▶ _Task goal_:
Give back exactly the first lines of the entries below, through the line with "Target, a bacterial".

▶ _Data provided_:
-- Opening Marker --
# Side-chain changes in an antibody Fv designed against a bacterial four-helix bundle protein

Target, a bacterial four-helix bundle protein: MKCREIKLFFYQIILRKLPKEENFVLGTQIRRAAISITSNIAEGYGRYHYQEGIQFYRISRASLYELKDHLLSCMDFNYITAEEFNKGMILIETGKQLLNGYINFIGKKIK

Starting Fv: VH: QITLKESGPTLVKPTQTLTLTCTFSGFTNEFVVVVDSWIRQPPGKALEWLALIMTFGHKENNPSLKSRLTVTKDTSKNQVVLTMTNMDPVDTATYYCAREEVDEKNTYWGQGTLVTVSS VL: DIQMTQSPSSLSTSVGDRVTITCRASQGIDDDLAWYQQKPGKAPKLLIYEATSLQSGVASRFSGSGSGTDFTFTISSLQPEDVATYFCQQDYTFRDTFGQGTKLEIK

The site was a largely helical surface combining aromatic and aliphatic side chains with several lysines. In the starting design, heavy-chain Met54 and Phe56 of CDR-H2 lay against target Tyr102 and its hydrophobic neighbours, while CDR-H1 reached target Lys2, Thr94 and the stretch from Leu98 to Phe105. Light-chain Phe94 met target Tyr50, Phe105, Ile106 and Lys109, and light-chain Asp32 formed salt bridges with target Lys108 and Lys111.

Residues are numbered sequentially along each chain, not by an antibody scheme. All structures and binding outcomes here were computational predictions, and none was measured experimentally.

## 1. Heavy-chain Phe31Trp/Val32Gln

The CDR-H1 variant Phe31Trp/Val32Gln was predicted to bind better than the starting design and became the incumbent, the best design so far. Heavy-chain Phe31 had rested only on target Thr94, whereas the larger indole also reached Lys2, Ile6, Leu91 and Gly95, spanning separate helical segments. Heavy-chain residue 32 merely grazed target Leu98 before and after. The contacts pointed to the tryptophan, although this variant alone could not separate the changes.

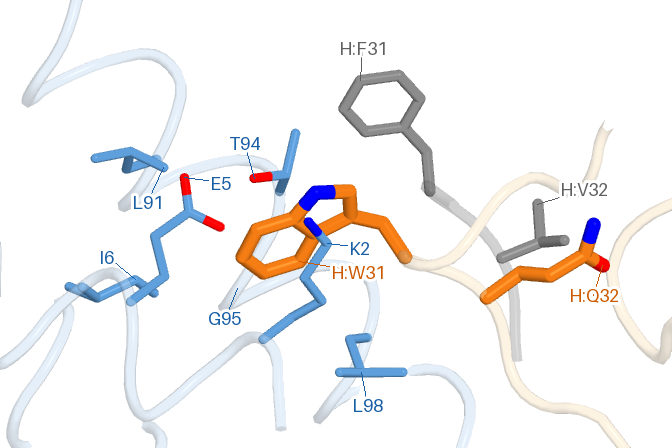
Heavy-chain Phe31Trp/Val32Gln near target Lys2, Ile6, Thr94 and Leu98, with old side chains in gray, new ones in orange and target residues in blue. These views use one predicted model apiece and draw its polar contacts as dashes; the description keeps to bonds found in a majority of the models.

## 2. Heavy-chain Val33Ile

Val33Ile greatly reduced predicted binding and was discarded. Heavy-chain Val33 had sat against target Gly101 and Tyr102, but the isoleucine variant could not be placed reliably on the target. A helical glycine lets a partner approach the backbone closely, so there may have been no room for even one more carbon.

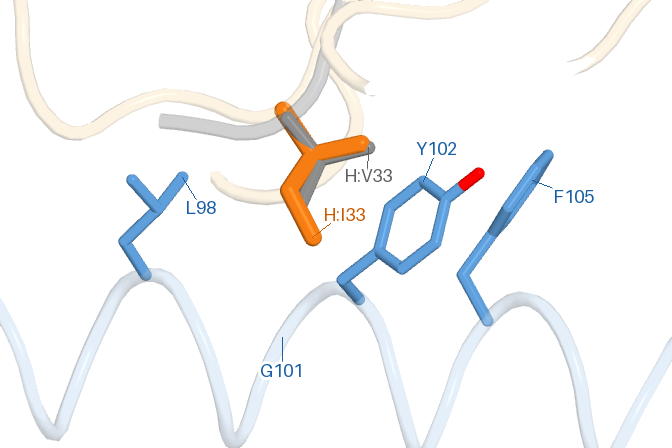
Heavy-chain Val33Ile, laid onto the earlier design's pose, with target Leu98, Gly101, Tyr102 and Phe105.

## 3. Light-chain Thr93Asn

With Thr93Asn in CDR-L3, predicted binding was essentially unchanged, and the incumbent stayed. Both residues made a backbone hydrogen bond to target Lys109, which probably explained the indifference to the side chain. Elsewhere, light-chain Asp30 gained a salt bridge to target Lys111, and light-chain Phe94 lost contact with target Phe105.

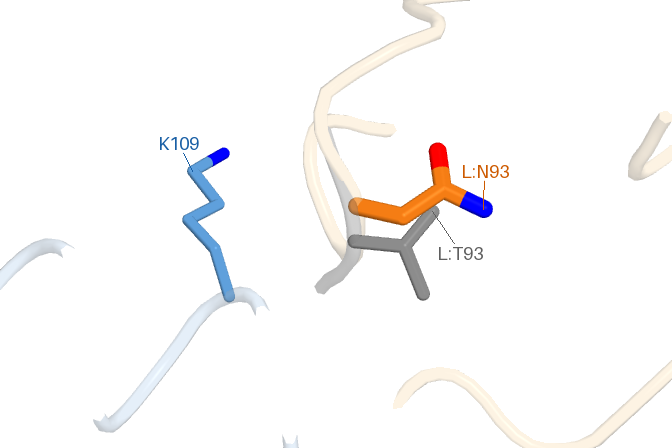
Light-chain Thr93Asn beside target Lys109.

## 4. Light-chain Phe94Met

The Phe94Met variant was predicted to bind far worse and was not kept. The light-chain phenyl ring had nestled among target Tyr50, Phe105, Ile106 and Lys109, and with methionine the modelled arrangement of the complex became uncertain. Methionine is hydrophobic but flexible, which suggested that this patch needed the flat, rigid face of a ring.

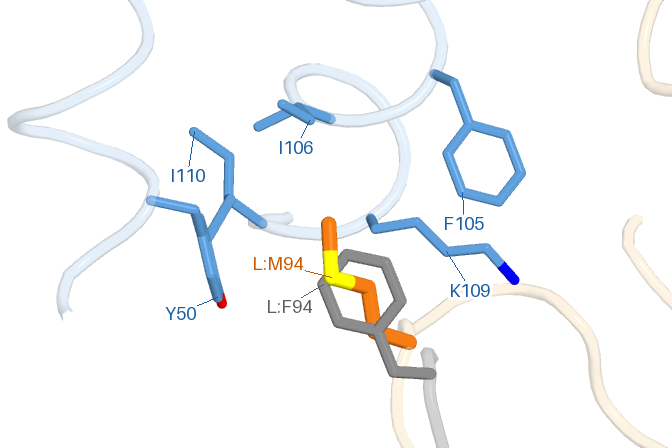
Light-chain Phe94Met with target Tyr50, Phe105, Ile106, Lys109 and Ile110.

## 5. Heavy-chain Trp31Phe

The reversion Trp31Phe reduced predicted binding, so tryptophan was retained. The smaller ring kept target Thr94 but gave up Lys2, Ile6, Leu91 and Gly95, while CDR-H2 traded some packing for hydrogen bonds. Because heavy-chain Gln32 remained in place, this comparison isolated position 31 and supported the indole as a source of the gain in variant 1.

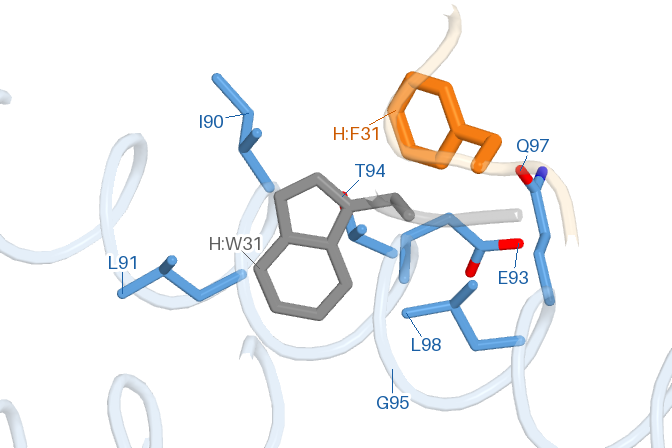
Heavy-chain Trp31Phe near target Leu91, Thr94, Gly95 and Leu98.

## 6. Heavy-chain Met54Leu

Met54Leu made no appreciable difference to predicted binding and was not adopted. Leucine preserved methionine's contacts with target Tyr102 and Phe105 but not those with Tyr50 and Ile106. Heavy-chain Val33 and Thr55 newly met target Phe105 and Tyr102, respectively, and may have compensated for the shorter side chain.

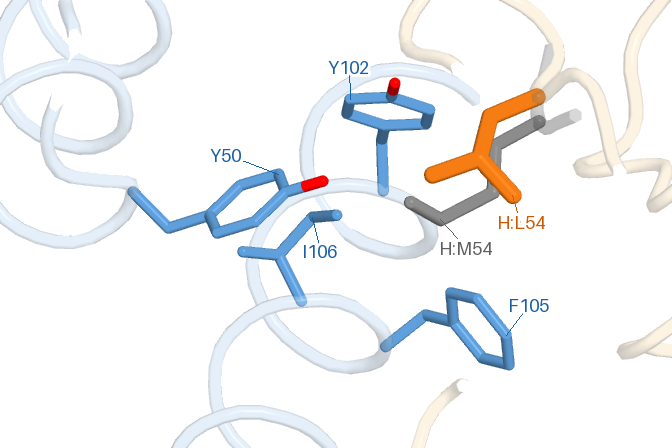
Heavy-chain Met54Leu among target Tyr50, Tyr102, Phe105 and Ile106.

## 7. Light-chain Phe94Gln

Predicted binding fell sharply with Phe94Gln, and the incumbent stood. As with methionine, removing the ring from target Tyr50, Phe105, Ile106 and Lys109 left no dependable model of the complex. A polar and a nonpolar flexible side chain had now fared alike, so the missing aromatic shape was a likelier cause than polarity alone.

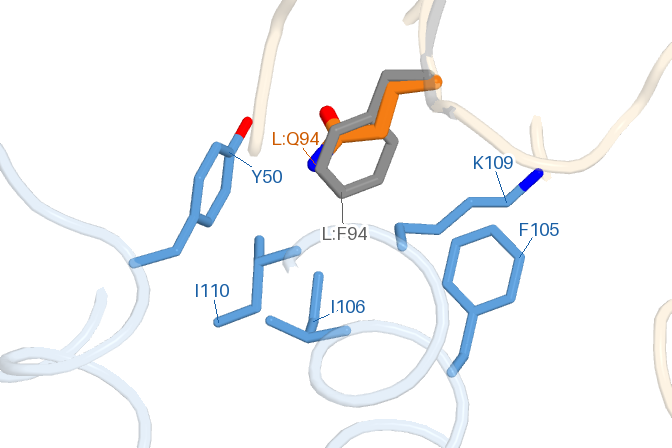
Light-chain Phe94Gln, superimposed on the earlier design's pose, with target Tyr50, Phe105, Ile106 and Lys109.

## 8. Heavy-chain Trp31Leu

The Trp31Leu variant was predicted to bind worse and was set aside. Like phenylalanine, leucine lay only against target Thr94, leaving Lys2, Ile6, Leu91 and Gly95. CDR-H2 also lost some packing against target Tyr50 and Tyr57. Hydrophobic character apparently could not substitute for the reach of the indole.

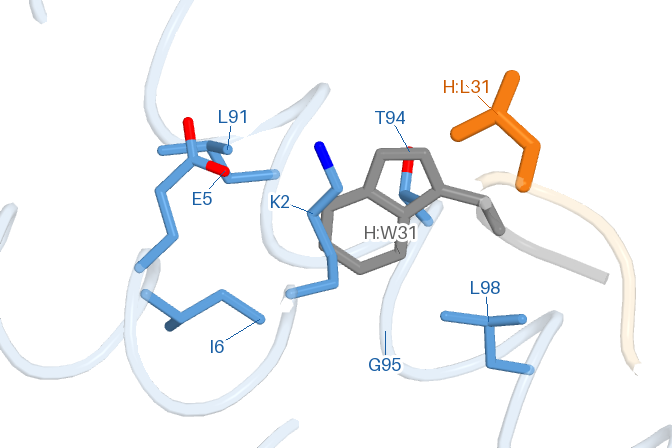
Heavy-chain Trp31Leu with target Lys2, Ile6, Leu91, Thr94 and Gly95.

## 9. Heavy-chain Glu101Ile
-- Closing Marker --
▶ _Exercise answer_:
# Side-chain changes in an antibody Fv designed against a bacterial four-helix bundle protein

Target, a bacterial four-helix bundle protein: MKCREIKLFFYQIILRKLPKEENFVLGTQIRRAAISITSNIAEGYGRYHYQEGIQFYRISRASLYELKDHLLSCMDFNYITAEEFNKGMILIETGKQLLNGYINFIGKKIK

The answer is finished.